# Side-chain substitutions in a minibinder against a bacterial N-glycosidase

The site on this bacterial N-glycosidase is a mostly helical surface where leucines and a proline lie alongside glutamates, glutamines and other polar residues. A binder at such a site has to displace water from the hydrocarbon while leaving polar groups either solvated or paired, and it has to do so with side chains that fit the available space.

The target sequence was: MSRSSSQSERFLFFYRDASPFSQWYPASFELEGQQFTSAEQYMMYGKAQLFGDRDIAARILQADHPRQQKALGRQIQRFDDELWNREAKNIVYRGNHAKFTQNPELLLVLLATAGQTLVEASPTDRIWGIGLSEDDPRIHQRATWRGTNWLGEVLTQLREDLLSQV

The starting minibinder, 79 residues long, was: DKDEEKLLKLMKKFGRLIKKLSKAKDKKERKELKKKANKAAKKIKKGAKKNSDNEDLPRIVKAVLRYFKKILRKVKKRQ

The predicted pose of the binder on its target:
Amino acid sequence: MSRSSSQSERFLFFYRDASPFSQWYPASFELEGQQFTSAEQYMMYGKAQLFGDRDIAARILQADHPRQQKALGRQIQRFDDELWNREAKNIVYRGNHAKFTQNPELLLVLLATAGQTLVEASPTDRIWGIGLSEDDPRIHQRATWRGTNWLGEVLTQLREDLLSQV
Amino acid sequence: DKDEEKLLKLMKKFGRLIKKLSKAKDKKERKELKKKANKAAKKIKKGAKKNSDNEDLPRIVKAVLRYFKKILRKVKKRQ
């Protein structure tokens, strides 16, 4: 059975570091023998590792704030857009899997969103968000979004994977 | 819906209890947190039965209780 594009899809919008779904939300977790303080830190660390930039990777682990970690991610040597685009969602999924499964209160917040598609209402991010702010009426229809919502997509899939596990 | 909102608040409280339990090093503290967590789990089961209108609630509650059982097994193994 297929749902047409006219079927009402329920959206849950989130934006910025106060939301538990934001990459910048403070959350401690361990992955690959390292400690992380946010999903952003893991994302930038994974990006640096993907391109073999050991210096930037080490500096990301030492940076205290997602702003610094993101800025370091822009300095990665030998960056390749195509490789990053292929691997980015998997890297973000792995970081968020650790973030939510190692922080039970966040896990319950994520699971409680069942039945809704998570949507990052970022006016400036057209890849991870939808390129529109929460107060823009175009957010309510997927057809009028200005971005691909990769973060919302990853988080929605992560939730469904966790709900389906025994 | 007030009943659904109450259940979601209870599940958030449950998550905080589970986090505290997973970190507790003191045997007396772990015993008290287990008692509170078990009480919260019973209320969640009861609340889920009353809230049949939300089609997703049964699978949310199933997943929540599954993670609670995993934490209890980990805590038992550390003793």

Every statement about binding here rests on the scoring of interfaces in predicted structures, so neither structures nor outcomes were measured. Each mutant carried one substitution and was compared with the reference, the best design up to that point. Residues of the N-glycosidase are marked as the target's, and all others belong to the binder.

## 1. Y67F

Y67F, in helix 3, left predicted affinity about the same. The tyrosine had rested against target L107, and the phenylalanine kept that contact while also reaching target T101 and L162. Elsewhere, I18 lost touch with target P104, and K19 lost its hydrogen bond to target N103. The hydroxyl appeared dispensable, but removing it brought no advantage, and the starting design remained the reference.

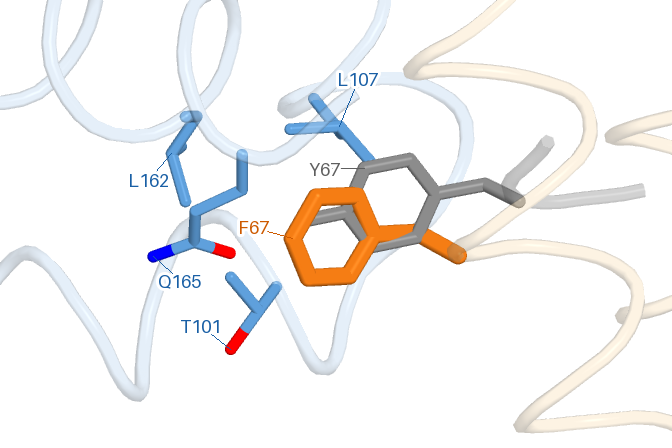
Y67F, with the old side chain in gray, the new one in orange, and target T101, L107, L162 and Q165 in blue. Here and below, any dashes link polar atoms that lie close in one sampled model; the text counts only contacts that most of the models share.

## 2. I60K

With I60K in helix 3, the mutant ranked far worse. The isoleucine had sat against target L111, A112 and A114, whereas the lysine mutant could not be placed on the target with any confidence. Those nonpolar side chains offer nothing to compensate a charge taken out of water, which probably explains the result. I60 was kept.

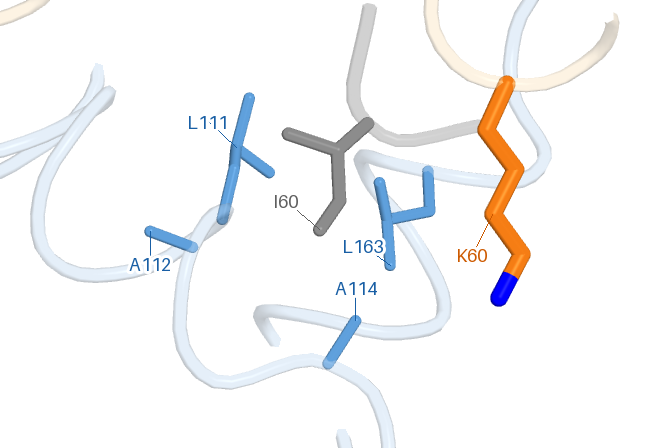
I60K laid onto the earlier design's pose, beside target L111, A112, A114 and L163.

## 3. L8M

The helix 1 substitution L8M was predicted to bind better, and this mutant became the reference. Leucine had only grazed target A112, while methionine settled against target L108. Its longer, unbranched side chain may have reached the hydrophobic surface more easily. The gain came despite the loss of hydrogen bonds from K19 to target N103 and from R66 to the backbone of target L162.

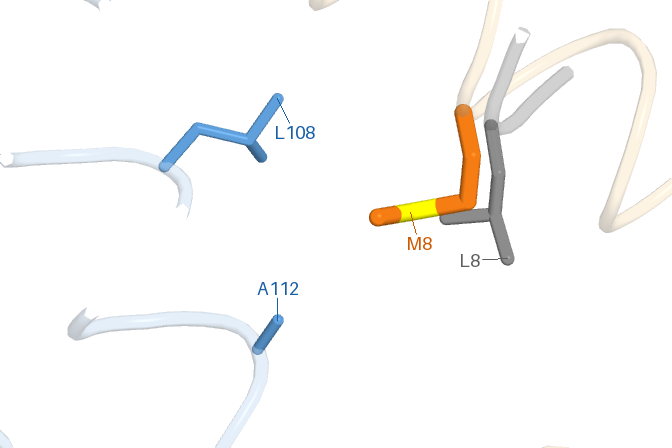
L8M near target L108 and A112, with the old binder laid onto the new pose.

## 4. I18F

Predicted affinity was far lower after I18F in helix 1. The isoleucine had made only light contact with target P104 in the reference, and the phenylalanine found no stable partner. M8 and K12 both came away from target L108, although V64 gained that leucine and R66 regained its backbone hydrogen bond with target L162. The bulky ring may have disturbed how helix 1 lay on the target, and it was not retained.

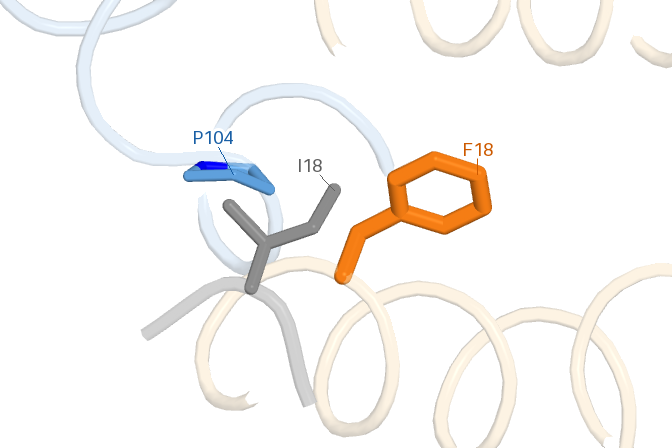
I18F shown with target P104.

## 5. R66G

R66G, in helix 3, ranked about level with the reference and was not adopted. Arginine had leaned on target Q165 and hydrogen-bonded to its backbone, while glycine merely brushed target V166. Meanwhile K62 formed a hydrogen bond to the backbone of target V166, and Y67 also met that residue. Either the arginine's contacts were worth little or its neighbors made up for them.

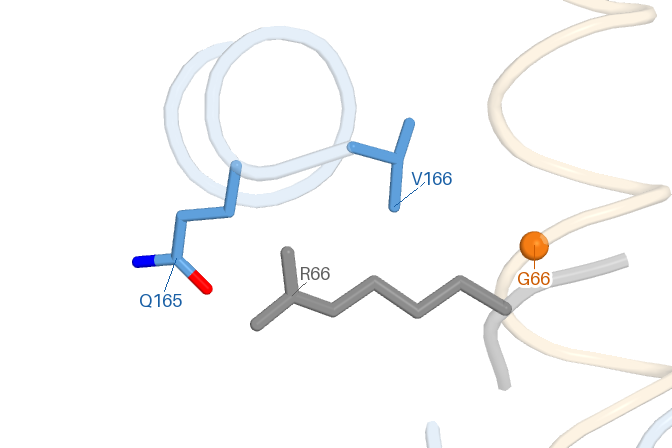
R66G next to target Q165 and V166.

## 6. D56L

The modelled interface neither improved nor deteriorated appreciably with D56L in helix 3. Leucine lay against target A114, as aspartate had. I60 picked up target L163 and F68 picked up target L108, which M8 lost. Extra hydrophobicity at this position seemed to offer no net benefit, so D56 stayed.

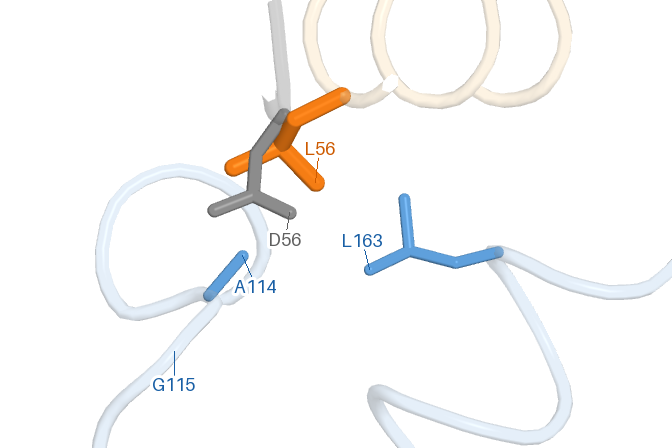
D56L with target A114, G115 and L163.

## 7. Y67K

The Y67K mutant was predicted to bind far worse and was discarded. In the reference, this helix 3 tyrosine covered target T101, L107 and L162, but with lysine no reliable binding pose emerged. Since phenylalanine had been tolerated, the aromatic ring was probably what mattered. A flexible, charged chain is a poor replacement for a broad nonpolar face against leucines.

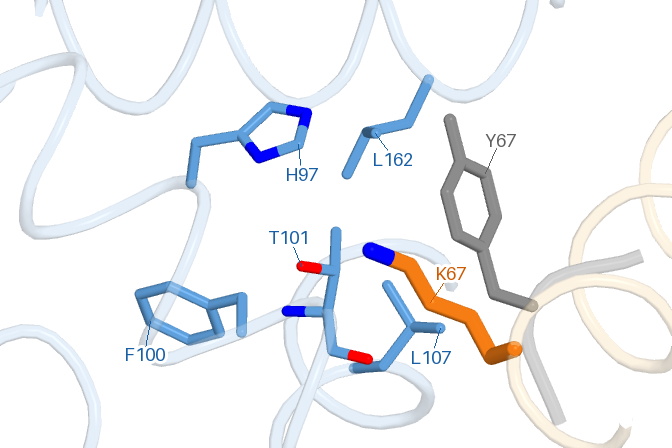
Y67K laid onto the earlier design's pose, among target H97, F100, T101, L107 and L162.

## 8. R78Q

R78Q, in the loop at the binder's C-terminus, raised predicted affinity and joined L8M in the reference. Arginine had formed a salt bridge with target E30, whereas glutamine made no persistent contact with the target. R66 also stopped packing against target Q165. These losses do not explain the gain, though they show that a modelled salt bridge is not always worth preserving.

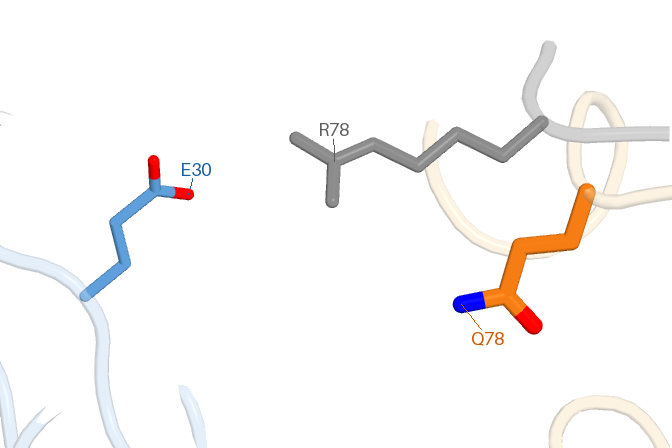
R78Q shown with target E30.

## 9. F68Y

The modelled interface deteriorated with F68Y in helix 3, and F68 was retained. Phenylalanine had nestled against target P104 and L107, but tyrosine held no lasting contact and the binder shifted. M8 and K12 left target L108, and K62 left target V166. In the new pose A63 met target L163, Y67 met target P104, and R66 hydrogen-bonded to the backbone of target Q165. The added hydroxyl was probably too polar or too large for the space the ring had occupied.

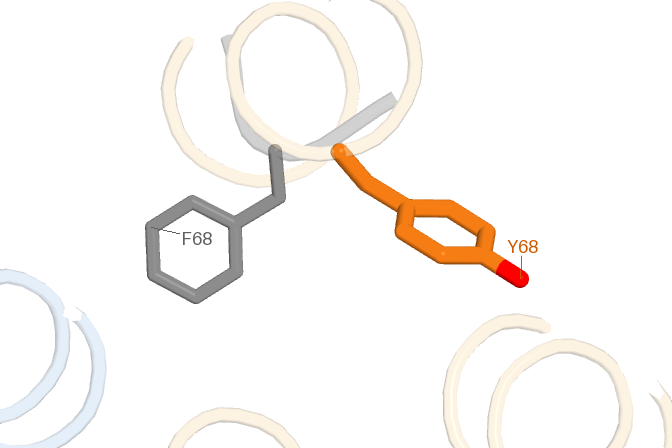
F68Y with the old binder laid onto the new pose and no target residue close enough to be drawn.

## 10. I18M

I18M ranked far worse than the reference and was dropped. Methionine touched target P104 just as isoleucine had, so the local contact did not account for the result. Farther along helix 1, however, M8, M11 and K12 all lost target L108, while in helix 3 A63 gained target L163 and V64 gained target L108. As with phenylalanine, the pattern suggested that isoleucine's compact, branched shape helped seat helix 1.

== == ==

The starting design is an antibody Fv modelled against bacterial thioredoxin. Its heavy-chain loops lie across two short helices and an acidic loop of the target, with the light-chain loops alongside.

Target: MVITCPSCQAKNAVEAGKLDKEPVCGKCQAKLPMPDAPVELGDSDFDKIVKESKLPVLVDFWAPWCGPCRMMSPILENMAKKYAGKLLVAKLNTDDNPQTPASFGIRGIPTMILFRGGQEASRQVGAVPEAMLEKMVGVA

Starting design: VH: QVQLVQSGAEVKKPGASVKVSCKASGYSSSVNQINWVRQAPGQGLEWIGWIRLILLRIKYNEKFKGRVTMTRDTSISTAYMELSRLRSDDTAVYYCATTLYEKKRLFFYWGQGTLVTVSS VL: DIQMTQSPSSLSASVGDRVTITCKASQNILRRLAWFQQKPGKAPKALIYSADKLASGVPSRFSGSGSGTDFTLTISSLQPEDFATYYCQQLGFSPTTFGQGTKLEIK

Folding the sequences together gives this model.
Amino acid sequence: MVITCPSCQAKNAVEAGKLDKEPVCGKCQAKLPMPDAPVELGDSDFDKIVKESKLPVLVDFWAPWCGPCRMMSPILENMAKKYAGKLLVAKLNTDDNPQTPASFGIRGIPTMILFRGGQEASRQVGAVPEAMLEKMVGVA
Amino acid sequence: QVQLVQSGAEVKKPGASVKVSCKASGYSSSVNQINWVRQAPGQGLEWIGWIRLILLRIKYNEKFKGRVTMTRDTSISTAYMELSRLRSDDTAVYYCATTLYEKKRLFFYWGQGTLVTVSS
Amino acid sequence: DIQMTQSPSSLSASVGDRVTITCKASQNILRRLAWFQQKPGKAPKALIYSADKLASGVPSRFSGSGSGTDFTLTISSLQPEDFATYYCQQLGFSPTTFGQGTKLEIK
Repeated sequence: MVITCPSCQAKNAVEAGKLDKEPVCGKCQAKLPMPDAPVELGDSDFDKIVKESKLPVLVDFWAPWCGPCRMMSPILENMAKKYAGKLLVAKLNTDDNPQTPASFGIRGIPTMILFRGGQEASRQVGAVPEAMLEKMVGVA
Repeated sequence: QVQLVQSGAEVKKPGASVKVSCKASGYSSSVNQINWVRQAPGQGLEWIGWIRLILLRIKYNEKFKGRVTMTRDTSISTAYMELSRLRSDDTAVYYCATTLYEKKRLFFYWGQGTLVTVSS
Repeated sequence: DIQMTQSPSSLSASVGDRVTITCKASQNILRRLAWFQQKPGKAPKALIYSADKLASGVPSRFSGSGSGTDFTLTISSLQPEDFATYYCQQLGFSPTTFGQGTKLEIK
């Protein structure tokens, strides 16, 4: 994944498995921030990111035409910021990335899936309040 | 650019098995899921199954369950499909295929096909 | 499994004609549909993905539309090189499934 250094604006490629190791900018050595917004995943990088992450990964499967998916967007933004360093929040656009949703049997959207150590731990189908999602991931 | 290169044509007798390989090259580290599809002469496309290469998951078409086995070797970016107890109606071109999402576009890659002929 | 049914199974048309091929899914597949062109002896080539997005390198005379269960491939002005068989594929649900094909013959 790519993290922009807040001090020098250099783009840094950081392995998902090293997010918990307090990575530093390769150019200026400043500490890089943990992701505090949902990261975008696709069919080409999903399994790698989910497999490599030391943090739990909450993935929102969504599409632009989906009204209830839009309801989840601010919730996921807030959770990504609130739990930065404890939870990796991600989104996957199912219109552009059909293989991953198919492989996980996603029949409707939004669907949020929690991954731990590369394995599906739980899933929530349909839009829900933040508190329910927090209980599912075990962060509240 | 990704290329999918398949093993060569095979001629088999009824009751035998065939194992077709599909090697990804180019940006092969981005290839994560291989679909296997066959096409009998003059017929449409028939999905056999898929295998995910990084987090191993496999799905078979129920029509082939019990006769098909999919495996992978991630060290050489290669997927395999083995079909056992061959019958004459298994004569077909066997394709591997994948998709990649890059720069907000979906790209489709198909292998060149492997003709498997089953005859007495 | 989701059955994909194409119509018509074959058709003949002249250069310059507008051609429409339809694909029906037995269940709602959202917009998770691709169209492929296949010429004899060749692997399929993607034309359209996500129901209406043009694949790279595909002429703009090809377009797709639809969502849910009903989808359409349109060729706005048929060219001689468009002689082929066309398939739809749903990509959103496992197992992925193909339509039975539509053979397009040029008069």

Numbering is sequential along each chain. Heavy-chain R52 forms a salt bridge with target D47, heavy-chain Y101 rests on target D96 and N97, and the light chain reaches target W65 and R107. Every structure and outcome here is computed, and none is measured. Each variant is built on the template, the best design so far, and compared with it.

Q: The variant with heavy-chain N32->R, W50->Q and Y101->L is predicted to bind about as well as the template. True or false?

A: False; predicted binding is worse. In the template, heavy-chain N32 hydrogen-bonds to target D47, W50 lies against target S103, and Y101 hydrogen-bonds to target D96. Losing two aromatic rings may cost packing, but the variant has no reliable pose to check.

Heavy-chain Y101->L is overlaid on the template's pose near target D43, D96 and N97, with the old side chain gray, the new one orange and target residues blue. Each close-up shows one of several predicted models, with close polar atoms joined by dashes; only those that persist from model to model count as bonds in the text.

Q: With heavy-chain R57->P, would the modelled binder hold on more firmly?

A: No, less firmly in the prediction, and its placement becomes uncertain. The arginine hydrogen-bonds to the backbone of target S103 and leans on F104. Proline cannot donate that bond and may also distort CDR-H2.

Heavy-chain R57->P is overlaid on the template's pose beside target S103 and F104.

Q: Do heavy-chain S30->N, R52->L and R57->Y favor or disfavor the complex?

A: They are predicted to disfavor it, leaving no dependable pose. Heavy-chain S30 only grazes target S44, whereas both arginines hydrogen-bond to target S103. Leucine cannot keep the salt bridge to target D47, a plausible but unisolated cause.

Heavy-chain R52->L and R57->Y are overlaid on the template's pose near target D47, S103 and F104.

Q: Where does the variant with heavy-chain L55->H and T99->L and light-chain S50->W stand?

== == ==

> [Work instruction]
Out of the data above, give again only the lines starting at the one holding "Heavy-chain Y101->L is" and ending at the one holding "Q: Where does", unchanged.

> [Response below]
Heavy-chain Y101->L is overlaid on the template's pose near target D43, D96 and N97, with the old side chain gray, the new one orange and target residues blue. Each close-up shows one of several predicted models, with close polar atoms joined by dashes; only those that persist from model to model count as bonds in the text.

Q: With heavy-chain R57->P, would the modelled binder hold on more firmly?

A: No, less firmly in the prediction, and its placement becomes uncertain. The arginine hydrogen-bonds to the backbone of target S103 and leans on F104. Proline cannot donate that bond and may also distort CDR-H2.

Heavy-chain R57->P is overlaid on the template's pose beside target S103 and F104.

Q: Do heavy-chain S30->N, R52->L and R57->Y favor or disfavor the complex?

A: They are predicted to disfavor it, leaving no dependable pose. Heavy-chain S30 only grazes target S44, whereas both arginines hydrogen-bond to target S103. Leucine cannot keep the salt bridge to target D47, a plausible but unisolated cause.

Heavy-chain R52->L and R57->Y are overlaid on the template's pose near target D47, S103 and F104.

Q: Where does the variant with heavy-chain L55->H and T99->L and light-chain S50->W stand?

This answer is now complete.